• Directions: A faithful retyping of every entry below is wanted, with images left out.
---+---
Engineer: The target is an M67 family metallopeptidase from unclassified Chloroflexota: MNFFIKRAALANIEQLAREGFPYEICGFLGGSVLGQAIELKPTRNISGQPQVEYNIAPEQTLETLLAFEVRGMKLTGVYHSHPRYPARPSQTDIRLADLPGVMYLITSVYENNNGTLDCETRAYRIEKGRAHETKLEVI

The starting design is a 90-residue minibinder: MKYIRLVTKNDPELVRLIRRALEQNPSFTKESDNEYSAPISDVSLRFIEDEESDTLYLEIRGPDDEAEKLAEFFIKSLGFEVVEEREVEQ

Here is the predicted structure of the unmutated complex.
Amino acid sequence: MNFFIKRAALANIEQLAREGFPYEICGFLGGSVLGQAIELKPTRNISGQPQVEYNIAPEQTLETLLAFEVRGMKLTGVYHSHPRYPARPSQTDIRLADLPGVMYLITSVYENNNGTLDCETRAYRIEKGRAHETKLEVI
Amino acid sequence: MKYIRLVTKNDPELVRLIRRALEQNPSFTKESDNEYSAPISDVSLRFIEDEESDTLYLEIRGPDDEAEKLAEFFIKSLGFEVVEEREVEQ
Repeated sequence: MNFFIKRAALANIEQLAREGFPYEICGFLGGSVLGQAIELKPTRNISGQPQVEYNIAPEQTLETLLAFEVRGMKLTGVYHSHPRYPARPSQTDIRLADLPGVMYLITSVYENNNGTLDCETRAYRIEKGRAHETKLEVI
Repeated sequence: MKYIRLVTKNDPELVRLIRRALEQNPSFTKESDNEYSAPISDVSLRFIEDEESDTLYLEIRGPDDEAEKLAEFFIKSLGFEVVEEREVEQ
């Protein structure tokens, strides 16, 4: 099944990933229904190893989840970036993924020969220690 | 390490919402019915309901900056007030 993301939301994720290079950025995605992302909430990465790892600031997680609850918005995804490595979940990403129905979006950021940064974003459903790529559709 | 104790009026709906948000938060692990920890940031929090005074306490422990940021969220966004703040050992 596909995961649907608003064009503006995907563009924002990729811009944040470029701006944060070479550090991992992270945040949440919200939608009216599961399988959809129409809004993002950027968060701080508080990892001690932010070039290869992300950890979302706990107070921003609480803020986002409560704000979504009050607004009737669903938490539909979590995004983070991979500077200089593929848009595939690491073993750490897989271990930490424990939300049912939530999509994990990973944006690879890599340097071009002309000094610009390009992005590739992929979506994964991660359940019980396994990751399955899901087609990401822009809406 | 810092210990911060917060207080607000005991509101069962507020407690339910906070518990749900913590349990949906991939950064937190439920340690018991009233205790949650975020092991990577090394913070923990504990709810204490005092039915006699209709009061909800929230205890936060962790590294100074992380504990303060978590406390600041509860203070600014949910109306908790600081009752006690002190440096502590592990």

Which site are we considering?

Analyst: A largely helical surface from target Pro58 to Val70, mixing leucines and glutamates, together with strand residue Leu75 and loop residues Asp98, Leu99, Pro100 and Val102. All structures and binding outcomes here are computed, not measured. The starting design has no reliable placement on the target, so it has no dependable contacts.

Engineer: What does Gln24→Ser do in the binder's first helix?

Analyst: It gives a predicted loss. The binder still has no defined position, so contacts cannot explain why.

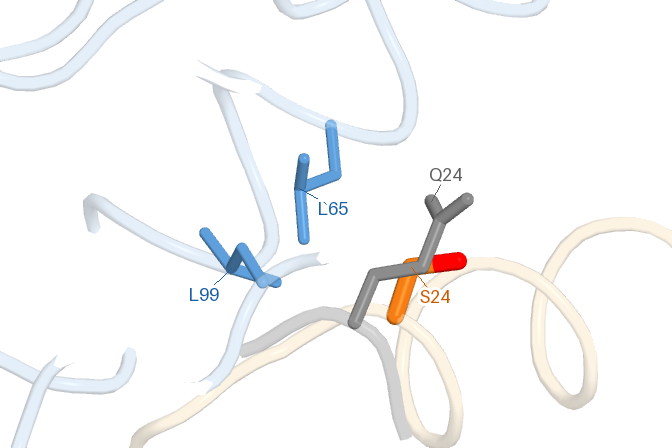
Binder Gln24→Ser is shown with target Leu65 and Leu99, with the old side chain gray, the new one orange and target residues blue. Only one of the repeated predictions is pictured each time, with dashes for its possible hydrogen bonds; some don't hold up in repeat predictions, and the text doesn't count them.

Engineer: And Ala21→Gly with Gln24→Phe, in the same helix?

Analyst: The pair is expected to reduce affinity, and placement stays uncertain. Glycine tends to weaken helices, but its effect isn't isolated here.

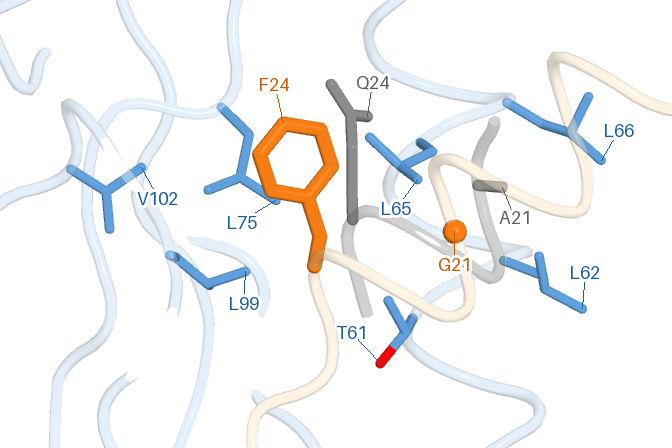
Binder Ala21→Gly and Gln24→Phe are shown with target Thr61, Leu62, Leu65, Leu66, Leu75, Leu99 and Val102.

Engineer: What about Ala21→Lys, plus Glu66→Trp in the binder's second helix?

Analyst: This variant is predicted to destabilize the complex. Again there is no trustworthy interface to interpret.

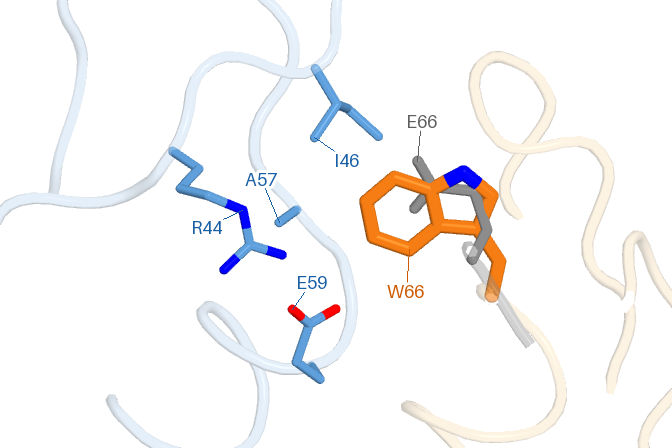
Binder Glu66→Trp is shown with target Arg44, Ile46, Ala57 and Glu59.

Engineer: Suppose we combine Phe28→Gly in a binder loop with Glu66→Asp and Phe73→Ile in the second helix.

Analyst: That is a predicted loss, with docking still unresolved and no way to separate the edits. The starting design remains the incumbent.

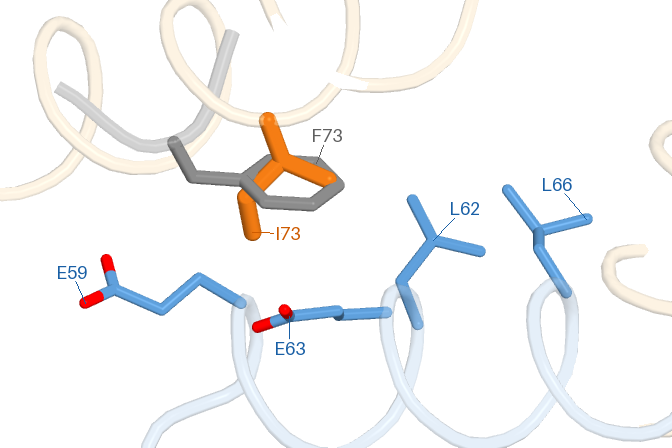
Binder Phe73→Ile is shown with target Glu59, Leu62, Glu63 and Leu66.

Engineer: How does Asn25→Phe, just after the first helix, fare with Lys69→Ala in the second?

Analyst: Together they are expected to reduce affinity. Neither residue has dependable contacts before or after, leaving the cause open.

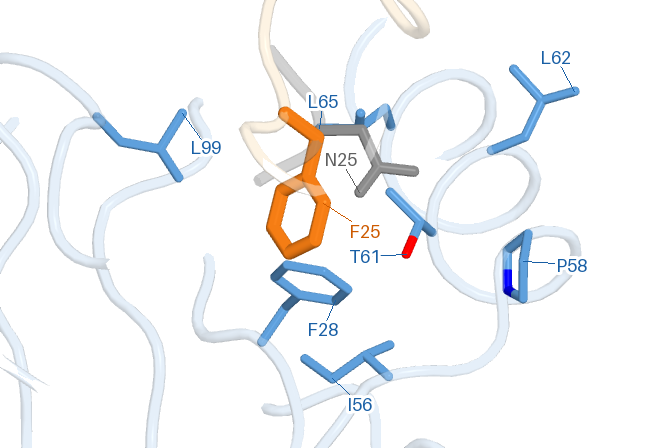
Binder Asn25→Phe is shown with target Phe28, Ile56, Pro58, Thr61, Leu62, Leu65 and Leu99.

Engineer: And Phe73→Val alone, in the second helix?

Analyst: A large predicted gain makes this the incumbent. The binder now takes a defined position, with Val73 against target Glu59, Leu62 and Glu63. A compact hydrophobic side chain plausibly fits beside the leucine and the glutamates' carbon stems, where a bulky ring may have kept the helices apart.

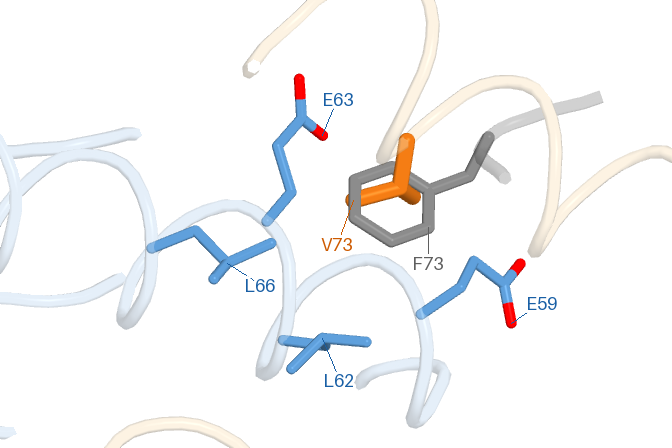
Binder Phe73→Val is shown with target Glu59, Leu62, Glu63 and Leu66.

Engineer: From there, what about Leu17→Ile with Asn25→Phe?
---+---
• Result for this exercise:
Engineer: The target is an M67 family metallopeptidase from unclassified Chloroflexota: MNFFIKRAALANIEQLAREGFPYEICGFLGGSVLGQAIELKPTRNISGQPQVEYNIAPEQTLETLLAFEVRGMKLTGVYHSHPRYPARPSQTDIRLADLPGVMYLITSVYENNNGTLDCETRAYRIEKGRAHETKLEVI

The starting design is a 90-residue minibinder: MKYIRLVTKNDPELVRLIRRALEQNPSFTKESDNEYSAPISDVSLRFIEDEESDTLYLEIRGPDDEAEKLAEFFIKSLGFEVVEEREVEQ

Here is the predicted structure of the unmutated complex.
Amino acid sequence: MNFFIKRAALANIEQLAREGFPYEICGFLGGSVLGQAIELKPTRNISGQPQVEYNIAPEQTLETLLAFEVRGMKLTGVYHSHPRYPARPSQTDIRLADLPGVMYLITSVYENNNGTLDCETRAYRIEKGRAHETKLEVI
Amino acid sequence: MKYIRLVTKNDPELVRLIRRALEQNPSFTKESDNEYSAPISDVSLRFIEDEESDTLYLEIRGPDDEAEKLAEFFIKSLGFEVVEEREVEQ
Repeated sequence: MNFFIKRAALANIEQLAREGFPYEICGFLGGSVLGQAIELKPTRNISGQPQVEYNIAPEQTLETLLAFEVRGMKLTGVYHSHPRYPARPSQTDIRLADLPGVMYLITSVYENNNGTLDCETRAYRIEKGRAHETKLEVI
Repeated sequence: MKYIRLVTKNDPELVRLIRRALEQNPSFTKESDNEYSAPISDVSLRFIEDEESDTLYLEIRGPDDEAEKLAEFFIKSLGFEVVEEREVEQ
């Protein structure tokens, strides 16, 4: 099944990933229904190893989840970036993924020969220690 | 390490919402019915309901900056007030 993301939301994720290079950025995605992302909430990465790892600031997680609850918005995804490595979940990403129905979006950021940064974003459903790529559709 | 104790009026709906948000938060692990920890940031929090005074306490422990940021969220966004703040050992 596909995961649907608003064009503006995907563009924002990729811009944040470029701006944060070479550090991992992270945040949440919200939608009216599961399988959809129409809004993002950027968060701080508080990892001690932010070039290869992300950890979302706990107070921003609480803020986002409560704000979504009050607004009737669903938490539909979590995004983070991979500077200089593929848009595939690491073993750490897989271990930490424990939300049912939530999509994990990973944006690879890599340097071009002309000094610009390009992005590739992929979506994964991660359940019980396994990751399955899901087609990401822009809406 | 810092210990911060917060207080607000005991509101069962507020407690339910906070518990749900913590349990949906991939950064937190439920340690018991009233205790949650975020092991990577090394913070923990504990709810204490005092039915006699209709009061909800929230205890936060962790590294100074992380504990303060978590406390600041509860203070600014949910109306908790600081009752006690002190440096502590592990």

Which site are we considering?

Analyst: A largely helical surface from target Pro58 to Val70, mixing leucines and glutamates, together with strand residue Leu75 and loop residues Asp98, Leu99, Pro100 and Val102. All structures and binding outcomes here are computed, not measured. The starting design has no reliable placement on the target, so it has no dependable contacts.

Engineer: What does Gln24→Ser do in the binder's first helix?

Analyst: It gives a predicted loss. The binder still has no defined position, so contacts cannot explain why.

Binder Gln24→Ser is shown with target Leu65 and Leu99, with the old side chain gray, the new one orange and target residues blue. Only one of the repeated predictions is pictured each time, with dashes for its possible hydrogen bonds; some don't hold up in repeat predictions, and the text doesn't count them.

Engineer: And Ala21→Gly with Gln24→Phe, in the same helix?

Analyst: The pair is expected to reduce affinity, and placement stays uncertain. Glycine tends to weaken helices, but its effect isn't isolated here.

Binder Ala21→Gly and Gln24→Phe are shown with target Thr61, Leu62, Leu65, Leu66, Leu75, Leu99 and Val102.

Engineer: What about Ala21→Lys, plus Glu66→Trp in the binder's second helix?

Analyst: This variant is predicted to destabilize the complex. Again there is no trustworthy interface to interpret.

Binder Glu66→Trp is shown with target Arg44, Ile46, Ala57 and Glu59.

Engineer: Suppose we combine Phe28→Gly in a binder loop with Glu66→Asp and Phe73→Ile in the second helix.

Analyst: That is a predicted loss, with docking still unresolved and no way to separate the edits. The starting design remains the incumbent.

Binder Phe73→Ile is shown with target Glu59, Leu62, Glu63 and Leu66.

Engineer: How does Asn25→Phe, just after the first helix, fare with Lys69→Ala in the second?

Analyst: Together they are expected to reduce affinity. Neither residue has dependable contacts before or after, leaving the cause open.

Binder Asn25→Phe is shown with target Phe28, Ile56, Pro58, Thr61, Leu62, Leu65 and Leu99.

Engineer: And Phe73→Val alone, in the second helix?

Analyst: A large predicted gain makes this the incumbent. The binder now takes a defined position, with Val73 against target Glu59, Leu62 and Glu63. A compact hydrophobic side chain plausibly fits beside the leucine and the glutamates' carbon stems, where a bulky ring may have kept the helices apart.

Binder Phe73→Val is shown with target Glu59, Leu62, Glu63 and Leu66.

Engineer: From there, what about Leu17→Ile with Asn25→Phe?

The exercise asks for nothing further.